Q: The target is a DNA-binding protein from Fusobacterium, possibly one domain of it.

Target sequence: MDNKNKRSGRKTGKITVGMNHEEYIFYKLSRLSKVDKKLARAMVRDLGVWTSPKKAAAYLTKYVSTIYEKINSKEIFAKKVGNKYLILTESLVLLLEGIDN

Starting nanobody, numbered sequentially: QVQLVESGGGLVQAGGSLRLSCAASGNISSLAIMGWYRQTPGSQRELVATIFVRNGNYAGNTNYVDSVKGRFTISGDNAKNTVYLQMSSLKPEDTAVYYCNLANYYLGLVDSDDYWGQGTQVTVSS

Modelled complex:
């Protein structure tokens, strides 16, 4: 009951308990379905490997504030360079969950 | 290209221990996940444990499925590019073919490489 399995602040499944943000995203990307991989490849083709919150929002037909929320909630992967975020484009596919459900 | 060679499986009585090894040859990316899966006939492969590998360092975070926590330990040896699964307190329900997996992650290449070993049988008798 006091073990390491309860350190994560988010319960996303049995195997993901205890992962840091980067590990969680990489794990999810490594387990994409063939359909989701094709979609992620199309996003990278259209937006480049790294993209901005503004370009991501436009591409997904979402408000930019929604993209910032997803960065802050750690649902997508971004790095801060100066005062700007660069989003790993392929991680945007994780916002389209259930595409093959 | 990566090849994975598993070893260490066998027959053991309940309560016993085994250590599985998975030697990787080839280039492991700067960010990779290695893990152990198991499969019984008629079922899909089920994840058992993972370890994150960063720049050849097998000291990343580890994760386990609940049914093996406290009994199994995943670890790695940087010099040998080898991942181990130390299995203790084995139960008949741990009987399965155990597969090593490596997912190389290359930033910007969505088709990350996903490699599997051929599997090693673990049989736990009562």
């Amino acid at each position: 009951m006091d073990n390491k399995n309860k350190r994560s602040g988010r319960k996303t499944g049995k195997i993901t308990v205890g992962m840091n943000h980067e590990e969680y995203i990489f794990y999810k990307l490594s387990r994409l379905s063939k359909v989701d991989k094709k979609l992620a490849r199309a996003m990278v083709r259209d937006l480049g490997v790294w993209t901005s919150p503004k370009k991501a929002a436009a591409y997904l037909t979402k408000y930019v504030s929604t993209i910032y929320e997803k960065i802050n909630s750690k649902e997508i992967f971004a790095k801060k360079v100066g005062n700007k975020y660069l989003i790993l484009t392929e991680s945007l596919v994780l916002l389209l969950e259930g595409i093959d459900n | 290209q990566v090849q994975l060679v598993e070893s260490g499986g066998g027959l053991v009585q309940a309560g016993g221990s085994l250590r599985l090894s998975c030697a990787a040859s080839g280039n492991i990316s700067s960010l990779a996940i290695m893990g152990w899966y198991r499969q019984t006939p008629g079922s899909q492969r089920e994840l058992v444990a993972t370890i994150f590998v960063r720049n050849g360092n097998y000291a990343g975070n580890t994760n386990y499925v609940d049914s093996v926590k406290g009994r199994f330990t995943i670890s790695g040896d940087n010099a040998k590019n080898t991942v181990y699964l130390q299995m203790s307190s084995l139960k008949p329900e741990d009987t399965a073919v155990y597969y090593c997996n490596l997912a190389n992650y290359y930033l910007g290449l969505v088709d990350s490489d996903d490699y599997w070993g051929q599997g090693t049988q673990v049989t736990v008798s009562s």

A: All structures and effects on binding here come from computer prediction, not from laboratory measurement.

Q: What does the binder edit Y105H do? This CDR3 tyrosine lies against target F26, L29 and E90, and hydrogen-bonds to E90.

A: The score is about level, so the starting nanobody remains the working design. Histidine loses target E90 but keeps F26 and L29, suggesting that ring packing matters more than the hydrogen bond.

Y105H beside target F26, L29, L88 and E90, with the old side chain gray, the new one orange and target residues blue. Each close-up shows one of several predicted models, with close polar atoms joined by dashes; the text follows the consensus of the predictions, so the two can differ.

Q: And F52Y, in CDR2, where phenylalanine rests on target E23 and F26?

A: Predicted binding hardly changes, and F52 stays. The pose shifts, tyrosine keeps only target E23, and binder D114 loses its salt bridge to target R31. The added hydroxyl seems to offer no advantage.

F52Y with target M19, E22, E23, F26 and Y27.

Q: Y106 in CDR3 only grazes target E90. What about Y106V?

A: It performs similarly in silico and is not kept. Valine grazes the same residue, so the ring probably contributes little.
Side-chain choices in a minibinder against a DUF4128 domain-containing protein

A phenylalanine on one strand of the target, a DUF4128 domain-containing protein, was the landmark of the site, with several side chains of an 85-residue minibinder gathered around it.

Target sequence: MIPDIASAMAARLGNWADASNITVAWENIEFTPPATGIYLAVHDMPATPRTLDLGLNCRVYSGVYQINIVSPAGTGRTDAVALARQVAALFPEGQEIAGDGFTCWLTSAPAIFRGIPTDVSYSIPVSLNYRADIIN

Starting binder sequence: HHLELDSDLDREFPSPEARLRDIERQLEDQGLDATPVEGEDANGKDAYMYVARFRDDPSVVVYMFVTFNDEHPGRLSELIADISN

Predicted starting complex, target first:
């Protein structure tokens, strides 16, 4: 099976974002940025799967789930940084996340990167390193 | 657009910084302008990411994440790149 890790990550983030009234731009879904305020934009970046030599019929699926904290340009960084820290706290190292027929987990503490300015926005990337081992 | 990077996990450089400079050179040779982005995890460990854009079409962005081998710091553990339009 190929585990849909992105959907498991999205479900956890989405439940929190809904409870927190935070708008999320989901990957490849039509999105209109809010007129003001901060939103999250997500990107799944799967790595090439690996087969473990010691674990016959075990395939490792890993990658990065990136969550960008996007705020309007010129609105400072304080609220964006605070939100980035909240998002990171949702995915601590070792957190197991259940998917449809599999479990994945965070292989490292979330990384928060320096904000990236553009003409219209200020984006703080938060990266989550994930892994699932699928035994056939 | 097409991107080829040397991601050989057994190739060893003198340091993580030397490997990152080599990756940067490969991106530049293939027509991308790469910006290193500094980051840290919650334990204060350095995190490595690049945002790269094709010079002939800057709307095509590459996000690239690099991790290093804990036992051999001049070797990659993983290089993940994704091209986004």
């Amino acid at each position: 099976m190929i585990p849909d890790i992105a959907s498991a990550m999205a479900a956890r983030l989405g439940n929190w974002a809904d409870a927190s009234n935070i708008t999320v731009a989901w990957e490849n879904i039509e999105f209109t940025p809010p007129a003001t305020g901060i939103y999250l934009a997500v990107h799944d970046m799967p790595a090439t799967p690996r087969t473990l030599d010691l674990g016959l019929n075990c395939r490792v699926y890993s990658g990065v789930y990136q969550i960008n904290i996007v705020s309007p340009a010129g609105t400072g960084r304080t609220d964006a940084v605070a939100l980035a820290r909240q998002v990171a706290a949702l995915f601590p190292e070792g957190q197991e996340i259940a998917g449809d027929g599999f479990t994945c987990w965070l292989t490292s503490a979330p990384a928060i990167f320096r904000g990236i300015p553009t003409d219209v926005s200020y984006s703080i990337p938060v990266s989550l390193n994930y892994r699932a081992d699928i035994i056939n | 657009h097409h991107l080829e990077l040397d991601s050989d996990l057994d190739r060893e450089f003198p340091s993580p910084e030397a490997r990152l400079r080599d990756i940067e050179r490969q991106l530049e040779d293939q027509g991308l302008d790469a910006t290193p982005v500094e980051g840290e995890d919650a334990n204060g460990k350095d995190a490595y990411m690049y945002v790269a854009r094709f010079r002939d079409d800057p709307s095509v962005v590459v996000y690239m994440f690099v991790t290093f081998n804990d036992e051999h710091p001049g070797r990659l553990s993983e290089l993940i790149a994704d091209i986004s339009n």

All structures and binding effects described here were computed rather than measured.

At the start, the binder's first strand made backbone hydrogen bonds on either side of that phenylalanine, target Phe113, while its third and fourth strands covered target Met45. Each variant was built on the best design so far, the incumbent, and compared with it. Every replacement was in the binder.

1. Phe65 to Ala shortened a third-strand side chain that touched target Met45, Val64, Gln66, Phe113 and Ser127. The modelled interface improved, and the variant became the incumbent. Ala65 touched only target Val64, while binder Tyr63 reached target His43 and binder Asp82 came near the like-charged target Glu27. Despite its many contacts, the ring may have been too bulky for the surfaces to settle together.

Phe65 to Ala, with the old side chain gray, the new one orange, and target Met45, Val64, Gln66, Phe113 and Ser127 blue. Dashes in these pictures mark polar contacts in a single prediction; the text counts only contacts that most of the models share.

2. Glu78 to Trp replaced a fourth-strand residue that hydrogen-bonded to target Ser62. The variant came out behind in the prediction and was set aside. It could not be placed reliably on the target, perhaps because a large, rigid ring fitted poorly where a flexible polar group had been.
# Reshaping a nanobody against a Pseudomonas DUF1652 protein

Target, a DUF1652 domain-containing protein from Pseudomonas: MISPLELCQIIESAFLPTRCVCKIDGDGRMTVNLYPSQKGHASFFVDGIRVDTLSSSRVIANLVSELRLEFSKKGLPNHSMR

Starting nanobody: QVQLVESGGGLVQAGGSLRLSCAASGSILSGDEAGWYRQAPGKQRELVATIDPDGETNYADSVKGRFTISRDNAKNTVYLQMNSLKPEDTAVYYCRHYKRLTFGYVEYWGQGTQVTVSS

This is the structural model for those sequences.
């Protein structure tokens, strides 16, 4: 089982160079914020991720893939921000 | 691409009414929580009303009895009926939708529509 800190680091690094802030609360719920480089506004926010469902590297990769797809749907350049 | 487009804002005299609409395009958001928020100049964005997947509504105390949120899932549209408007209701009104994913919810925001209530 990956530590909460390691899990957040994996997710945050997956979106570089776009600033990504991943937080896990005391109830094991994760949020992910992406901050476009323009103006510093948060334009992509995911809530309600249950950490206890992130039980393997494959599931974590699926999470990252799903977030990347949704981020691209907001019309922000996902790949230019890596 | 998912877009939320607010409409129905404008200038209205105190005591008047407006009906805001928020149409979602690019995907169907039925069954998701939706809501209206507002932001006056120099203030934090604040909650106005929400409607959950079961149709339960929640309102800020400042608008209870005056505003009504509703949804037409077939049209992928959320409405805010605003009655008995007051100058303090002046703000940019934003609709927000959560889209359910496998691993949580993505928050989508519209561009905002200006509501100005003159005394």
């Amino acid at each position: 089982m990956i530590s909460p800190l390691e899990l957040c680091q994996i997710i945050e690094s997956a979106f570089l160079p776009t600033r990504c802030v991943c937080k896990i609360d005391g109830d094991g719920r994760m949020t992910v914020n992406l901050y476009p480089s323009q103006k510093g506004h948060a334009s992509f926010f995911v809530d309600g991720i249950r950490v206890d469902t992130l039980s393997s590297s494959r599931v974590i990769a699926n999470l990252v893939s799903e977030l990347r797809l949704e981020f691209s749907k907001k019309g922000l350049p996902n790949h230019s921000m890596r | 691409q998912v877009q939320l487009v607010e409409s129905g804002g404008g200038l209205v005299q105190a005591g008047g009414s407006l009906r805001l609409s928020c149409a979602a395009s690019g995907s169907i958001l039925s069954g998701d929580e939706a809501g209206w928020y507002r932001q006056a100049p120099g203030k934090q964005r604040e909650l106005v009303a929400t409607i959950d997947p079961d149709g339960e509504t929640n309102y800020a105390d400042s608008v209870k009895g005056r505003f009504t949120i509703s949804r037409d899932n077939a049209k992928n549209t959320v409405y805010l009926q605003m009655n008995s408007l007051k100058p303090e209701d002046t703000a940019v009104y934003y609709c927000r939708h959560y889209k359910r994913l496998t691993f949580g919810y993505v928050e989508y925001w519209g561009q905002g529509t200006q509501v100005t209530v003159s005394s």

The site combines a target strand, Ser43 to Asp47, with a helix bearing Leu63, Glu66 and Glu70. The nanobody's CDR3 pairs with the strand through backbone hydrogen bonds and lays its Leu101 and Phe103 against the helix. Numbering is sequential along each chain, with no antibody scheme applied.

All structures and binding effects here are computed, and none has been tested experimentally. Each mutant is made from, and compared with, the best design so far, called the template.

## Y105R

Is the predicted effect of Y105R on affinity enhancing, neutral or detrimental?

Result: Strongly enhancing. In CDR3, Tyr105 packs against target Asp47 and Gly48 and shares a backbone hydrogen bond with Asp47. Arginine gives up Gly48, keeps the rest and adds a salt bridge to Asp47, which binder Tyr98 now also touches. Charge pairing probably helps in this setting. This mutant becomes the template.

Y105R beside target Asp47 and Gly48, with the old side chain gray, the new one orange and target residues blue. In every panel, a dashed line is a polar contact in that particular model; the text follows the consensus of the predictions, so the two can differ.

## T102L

◇ ◇ ◇ ◇ ◇

> Task item
Filter the records above for lines containing the word "effects", and copy those lines.

> Response
A: All structures and effects on binding here come from computer prediction, not from laboratory measurement.
All structures and binding effects described here were computed rather than measured.
All structures and binding effects here are computed, and none has been tested experimentally. Each mutant is made from, and compared with, the best design so far, called the template.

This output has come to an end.